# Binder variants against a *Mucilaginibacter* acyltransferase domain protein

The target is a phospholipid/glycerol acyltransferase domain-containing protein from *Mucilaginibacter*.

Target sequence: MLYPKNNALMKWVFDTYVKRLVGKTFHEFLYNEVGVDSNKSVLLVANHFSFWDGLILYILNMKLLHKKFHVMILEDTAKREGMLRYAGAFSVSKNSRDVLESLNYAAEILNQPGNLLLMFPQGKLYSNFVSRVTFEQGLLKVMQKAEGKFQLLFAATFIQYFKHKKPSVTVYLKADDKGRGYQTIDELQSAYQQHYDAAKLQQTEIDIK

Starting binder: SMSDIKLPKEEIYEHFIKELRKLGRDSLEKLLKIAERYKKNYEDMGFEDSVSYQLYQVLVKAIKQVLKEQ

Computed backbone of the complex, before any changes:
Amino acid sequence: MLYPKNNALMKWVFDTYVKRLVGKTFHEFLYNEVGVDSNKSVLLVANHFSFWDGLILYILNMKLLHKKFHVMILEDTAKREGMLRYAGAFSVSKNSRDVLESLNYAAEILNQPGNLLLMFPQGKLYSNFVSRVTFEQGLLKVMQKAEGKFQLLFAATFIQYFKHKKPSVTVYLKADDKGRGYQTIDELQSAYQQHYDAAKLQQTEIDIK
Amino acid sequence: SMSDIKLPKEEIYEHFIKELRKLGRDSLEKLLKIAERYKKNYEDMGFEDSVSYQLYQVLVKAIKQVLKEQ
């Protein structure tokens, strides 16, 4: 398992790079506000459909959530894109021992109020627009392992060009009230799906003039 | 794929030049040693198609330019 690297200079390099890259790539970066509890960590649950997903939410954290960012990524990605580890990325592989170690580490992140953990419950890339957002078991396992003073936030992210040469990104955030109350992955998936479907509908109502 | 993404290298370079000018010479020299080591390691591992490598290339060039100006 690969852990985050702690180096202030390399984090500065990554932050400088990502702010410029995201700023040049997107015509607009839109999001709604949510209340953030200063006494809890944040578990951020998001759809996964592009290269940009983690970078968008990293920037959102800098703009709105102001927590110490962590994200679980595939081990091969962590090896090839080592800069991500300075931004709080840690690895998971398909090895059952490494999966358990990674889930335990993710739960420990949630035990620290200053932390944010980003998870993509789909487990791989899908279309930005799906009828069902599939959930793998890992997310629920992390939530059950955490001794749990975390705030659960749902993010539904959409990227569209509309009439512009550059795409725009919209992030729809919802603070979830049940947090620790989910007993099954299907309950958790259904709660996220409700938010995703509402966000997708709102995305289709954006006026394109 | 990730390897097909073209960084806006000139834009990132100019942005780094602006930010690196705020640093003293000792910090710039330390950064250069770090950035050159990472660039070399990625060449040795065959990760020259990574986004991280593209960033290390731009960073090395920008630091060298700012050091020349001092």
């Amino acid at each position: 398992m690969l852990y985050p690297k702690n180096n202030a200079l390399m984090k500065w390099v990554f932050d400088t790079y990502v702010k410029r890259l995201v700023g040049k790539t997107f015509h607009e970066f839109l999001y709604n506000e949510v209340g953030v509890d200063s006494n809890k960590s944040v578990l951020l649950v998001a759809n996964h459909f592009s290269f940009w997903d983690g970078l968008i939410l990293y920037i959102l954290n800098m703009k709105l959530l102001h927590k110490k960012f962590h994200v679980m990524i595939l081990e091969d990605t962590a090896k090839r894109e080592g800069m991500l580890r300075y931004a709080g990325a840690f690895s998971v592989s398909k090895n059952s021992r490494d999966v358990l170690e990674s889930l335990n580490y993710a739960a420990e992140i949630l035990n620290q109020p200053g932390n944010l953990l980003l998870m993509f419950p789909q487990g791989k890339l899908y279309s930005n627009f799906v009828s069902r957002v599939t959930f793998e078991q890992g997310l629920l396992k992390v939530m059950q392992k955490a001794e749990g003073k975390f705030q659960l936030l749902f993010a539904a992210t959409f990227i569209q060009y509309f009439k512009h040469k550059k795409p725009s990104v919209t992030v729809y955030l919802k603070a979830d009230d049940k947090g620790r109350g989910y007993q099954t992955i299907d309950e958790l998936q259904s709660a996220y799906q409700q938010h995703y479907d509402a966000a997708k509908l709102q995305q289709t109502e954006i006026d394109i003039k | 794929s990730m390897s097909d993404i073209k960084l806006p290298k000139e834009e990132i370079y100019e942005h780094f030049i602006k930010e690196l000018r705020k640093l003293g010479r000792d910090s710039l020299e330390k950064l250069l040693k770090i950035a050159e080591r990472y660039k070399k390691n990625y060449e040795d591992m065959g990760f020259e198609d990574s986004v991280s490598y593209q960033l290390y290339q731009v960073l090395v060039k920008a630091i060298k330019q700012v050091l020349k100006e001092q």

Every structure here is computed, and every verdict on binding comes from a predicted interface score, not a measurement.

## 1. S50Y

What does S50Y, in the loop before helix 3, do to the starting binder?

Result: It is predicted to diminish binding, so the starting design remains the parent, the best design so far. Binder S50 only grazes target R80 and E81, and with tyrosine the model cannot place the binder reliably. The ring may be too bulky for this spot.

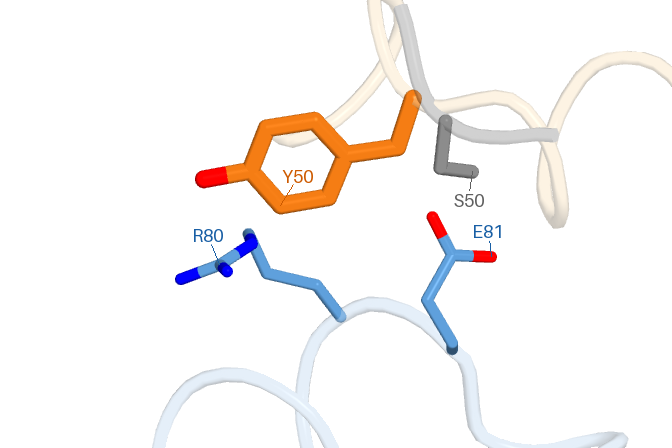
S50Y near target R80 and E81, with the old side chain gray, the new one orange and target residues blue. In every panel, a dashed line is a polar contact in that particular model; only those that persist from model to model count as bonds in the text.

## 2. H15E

◆ Assignment ◆
Reproduce, with the pictures omitted, exactly those lines that run from the line with "Result: It is" to the last line of the material, both ends included.

◆ Task response ◆
Result: It is predicted to diminish binding, so the starting design remains the parent, the best design so far. Binder S50 only grazes target R80 and E81, and with tyrosine the model cannot place the binder reliably. The ring may be too bulky for this spot.

S50Y near target R80 and E81, with the old side chain gray, the new one orange and target residues blue. In every panel, a dashed line is a polar contact in that particular model; only those that persist from model to model count as bonds in the text.

## 2. H15E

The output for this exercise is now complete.